### AIM OF THE EXERCISE
Take every line from the records below that includes the word "chain".

### STORED DATA

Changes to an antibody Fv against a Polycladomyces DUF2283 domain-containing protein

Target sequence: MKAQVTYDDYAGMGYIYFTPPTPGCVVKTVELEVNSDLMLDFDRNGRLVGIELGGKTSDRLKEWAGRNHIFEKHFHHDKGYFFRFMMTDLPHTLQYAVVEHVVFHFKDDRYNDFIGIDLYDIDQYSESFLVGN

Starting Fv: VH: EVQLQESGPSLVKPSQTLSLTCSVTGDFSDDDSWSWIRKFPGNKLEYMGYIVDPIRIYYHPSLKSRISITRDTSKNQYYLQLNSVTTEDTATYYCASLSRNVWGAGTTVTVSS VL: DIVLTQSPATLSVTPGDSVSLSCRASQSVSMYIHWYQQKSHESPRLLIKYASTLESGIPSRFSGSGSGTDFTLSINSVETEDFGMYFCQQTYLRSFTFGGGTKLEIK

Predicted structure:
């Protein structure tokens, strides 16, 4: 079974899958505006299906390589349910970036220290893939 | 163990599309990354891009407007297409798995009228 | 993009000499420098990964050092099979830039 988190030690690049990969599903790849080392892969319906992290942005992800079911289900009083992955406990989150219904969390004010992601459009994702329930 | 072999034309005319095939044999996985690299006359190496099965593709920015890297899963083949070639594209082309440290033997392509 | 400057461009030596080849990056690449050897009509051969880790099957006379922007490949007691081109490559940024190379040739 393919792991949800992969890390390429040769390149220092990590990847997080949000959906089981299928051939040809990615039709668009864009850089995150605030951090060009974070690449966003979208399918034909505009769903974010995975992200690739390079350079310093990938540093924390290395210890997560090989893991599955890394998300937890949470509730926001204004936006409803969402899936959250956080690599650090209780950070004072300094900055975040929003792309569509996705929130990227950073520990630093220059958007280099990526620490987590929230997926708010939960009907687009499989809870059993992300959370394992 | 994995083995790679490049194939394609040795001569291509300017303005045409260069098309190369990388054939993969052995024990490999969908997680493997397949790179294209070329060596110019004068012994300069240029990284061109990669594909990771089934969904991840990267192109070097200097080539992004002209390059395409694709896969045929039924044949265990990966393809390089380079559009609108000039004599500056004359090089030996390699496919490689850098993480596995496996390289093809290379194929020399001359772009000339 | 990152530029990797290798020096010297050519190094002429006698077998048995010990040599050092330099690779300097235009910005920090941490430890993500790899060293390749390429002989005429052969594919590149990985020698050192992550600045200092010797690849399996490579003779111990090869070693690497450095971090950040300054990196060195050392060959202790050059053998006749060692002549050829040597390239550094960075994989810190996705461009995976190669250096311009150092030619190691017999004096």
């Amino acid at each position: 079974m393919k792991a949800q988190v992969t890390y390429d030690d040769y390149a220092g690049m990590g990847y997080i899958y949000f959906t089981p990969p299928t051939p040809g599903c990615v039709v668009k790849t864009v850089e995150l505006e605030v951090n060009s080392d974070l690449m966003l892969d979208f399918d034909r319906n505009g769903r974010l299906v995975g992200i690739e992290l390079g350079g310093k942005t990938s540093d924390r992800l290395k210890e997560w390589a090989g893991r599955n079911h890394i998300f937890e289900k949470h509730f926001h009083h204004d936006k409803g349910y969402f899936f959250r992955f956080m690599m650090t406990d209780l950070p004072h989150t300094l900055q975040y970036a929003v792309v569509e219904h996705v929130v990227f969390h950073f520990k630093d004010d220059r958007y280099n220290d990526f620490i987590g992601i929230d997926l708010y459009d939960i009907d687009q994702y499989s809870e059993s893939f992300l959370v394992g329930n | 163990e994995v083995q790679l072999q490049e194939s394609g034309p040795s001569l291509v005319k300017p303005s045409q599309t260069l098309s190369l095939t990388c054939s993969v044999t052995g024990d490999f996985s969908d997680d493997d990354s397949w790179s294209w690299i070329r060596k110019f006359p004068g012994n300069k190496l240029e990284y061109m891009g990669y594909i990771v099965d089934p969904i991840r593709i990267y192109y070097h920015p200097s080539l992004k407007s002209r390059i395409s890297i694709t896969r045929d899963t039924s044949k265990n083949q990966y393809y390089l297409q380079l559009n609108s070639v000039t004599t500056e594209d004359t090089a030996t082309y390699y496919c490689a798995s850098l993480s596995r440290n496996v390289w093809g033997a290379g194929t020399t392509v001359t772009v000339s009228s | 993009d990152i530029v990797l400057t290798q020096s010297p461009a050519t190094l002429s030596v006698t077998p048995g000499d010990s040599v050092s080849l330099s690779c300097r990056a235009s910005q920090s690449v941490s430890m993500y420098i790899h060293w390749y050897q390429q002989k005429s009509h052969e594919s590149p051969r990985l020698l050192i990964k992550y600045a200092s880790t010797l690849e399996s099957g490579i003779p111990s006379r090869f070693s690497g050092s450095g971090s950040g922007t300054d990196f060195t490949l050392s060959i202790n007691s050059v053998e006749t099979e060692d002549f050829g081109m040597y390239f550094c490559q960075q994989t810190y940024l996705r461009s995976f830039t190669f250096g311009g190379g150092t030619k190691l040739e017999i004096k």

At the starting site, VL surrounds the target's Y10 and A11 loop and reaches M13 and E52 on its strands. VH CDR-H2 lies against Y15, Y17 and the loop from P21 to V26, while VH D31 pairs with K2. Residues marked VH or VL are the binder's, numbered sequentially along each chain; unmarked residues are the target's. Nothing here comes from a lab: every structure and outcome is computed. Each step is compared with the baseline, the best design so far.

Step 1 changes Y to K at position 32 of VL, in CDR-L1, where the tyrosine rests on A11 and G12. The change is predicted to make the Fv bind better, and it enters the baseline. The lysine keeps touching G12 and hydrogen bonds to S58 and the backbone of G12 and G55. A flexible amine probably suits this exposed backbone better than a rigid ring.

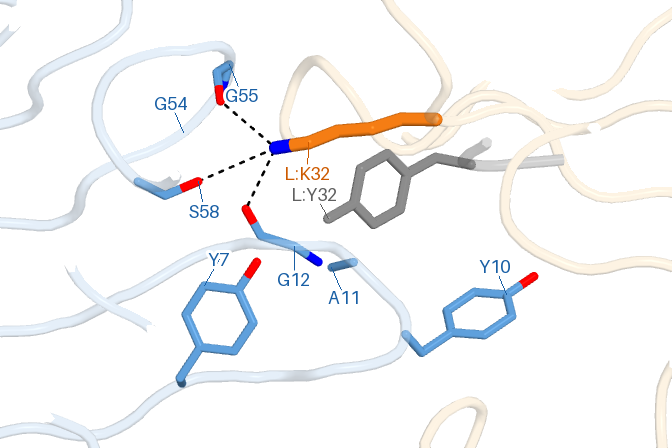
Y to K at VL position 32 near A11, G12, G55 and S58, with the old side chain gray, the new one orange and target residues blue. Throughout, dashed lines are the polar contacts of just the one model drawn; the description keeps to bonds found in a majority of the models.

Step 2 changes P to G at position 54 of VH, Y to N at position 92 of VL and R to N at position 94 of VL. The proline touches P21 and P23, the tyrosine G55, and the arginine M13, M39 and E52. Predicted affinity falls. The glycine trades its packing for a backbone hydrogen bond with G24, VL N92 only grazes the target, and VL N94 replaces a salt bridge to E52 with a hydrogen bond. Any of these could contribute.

### YOUR RESPONSE
At the starting site, VL surrounds the target's Y10 and A11 loop and reaches M13 and E52 on its strands. VH CDR-H2 lies against Y15, Y17 and the loop from P21 to V26, while VH D31 pairs with K2. Residues marked VH or VL are the binder's, numbered sequentially along each chain; unmarked residues are the target's. Nothing here comes from a lab: every structure and outcome is computed. Each step is compared with the baseline, the best design so far.
Y to K at VL position 32 near A11, G12, G55 and S58, with the old side chain gray, the new one orange and target residues blue. Throughout, dashed lines are the polar contacts of just the one model drawn; the description keeps to bonds found in a majority of the models.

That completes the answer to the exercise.